Articles mentioning performances of the song titled ‘They were there! there! there! began appearing in Australian newspapers around July 1916. It was popular with professional performers as well as amateur singers. An article in The Sunday Times, Sydney, on 16 April 1916, announced that the song ‘They were there! there! there!, was ‘sure to find favour with Australian singers’. The article continued to say that this song ‘tells of the gallant landing of our troops at Gallipoli, and the music is decidedly martial and catchy.’ The song was performed by Peter Dawson and a full brass band arrangement of the song was available to bandmasters of bands taking part in the Anzac Day procession in Sydney for free upon application.

This song was very popular at concerts organised in honour of returned soldiers. One of these concerts was organised by Mr H M Potts at Grenfell to raise money for the Comforts Fund of the 53rd Battalion held on 4 July 1916. Three returned soldiers were present, Sergeant Reginald Grimm; Private W M Maher; and Gunner Breden; with the report by the local newspaper stating that these men ‘were brought into the effect’, for the song ‘The toast is Anzacs, gentlemen’, performed by Potts, and the song that followed as an encore, ‘They were there! there! there!’ During a concert at Gundagai, New South Wales, held on 26 April 1918, returned soldiers entered to the tune of ‘They were there! there! there!’ during the second half of the concert.

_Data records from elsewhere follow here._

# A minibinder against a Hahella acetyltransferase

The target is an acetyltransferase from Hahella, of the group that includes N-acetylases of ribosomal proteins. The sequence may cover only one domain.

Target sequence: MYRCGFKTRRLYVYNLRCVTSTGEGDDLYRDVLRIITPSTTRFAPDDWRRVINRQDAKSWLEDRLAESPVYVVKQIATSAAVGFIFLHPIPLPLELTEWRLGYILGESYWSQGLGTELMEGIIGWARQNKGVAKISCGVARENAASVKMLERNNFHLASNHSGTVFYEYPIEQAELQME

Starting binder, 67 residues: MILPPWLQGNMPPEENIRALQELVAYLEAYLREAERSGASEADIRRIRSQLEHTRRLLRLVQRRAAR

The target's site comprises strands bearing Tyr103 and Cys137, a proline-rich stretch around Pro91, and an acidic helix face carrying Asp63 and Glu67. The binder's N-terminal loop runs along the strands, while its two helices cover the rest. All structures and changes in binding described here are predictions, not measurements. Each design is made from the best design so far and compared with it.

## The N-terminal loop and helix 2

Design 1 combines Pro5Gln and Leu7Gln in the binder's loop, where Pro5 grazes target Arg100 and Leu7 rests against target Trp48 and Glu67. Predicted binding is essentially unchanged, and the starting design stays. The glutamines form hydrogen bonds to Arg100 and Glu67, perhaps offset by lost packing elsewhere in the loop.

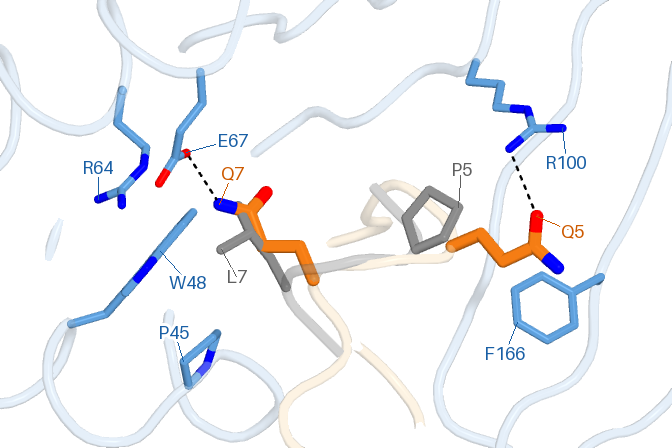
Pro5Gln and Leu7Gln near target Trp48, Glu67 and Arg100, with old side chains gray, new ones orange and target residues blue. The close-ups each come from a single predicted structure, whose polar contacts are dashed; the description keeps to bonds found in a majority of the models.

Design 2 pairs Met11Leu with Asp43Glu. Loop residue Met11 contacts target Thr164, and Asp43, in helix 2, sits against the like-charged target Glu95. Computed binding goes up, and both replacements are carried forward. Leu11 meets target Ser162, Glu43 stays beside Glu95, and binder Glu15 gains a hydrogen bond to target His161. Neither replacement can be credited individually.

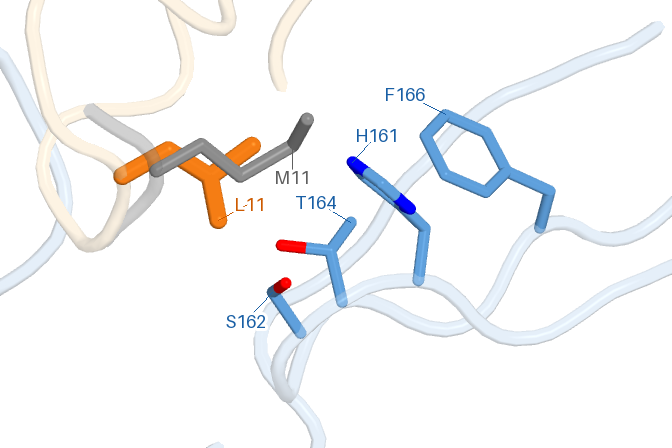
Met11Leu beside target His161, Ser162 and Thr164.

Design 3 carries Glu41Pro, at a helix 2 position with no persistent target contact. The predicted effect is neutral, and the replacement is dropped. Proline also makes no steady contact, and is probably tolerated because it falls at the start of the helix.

Those attending the concert, knew that two of these men had served at Gallipoli.
This was also a popular song at events organised to raise money for appeals and organisations contributing to the war effort on the home front during the First World War in Australia. A concert was organised at Woodburn, New South Wales by the local school to raise money for the Repatriation Fund. Students participated in the concert which was held on 8 December 1916 at the Woodburn School of Arts. The song ‘They were there! there! there!’, was performed by Master Francis Ross. A fundraising concert for the Belgian Relief Fund was organised by the children attending Colyton School and held on 15 July 1916. Miss H Fuller performed ‘They were there! there! there!’ as part of the evening’s entertainment.

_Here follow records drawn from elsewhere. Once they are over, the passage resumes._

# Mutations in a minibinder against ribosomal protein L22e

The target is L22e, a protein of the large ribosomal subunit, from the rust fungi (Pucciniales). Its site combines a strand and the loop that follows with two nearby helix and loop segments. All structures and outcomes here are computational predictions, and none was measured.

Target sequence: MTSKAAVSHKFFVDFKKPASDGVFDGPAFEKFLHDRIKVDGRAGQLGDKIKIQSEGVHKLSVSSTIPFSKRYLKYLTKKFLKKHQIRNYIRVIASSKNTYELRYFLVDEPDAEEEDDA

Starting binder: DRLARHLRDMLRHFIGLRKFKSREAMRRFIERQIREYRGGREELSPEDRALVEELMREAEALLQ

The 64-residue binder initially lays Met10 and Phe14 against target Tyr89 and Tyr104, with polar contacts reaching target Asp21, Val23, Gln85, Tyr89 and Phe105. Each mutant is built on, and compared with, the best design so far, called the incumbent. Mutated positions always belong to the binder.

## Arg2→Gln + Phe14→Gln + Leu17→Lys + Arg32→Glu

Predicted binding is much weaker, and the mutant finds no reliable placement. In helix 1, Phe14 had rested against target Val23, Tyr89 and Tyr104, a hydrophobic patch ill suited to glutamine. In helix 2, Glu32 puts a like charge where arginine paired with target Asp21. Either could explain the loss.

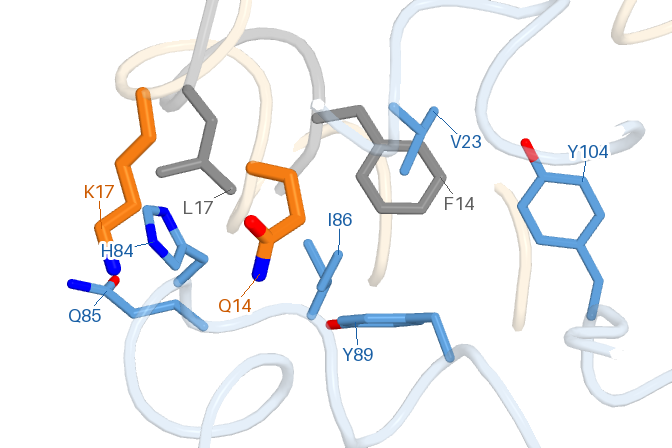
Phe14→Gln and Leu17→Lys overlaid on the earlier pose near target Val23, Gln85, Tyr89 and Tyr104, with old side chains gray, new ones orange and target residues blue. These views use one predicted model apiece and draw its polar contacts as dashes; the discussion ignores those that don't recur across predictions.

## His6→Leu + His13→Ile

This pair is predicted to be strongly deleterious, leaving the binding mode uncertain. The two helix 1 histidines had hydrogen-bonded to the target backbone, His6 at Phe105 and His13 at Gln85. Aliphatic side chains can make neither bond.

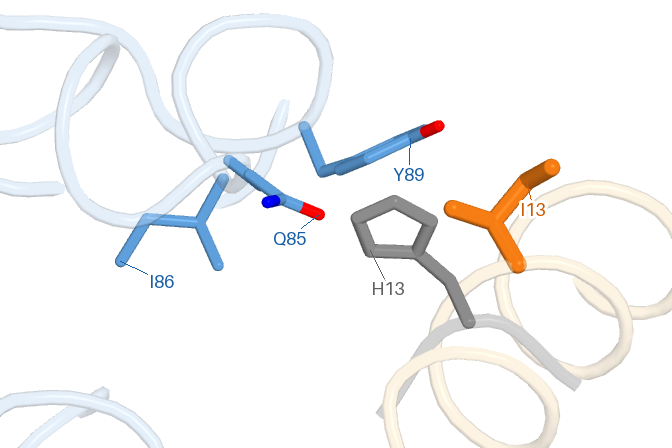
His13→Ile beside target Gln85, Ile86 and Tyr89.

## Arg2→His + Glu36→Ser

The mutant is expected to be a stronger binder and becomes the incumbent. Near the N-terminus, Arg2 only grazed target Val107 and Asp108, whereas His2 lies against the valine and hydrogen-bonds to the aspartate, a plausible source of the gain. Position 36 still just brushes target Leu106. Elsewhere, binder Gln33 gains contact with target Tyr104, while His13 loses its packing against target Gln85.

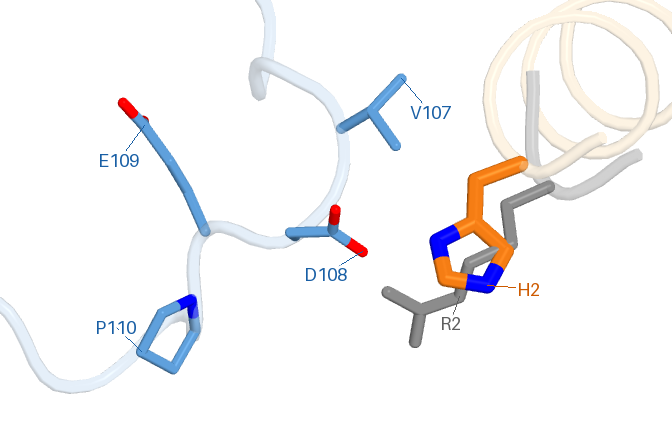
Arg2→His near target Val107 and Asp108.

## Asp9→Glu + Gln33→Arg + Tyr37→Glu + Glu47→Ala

This was also a popular song at concerts organised by returned soldiers in Australia during the First World War period. An event was held to welcome the Anzac Concert Party, a group of eight returned soldiers turned entertainers, at Cremorne Theatre on 1 February 1917. Two songs were performed that were reported as having been ‘written in the trenches ‘They were there! there! there!’ and ‘The Anzac Marseillaise’. Harley Cohen, the lyricist, was also a member of the concert party. The group collected 1000 pounds within 14 weeks and a further 1800 pounds was raised in Sydney for a Christmas appeal over a period of 2 ½ days. The money collected was distributed to the maintenance of a convalescent home and hospital for the Returned Soldiers Association as well as the returned soldiers and their dependents who needed it. At another concert by the Anzac Concert Party at Wyrallah, New South Wales, Harley Cohen, the lyricist, performed the song on 20 November 1916. At another concert by the group, held at Adelaide on 26 January 1917, Private Jack Healy performed ‘They were there! there! there!’. The first performance by the group in Western Australia, after touring the eastern states, was held on 3 February 1917, with the song ‘They were there! there! there!’ performed by Harley Cohen and copies of the sheet music for this song were sold during the evening. The Gallipoli Strollers also donated a copy of this music to the Wagga Wagga Citizens’ Concert Band, who performed it on 24 February 1918. This song was also in the repertoire of the Anzac Memorial Band who performed at Coraki, New South Wales, on 28 October 1916. The appearance occurred the night after a performance by the same group at Woodburn.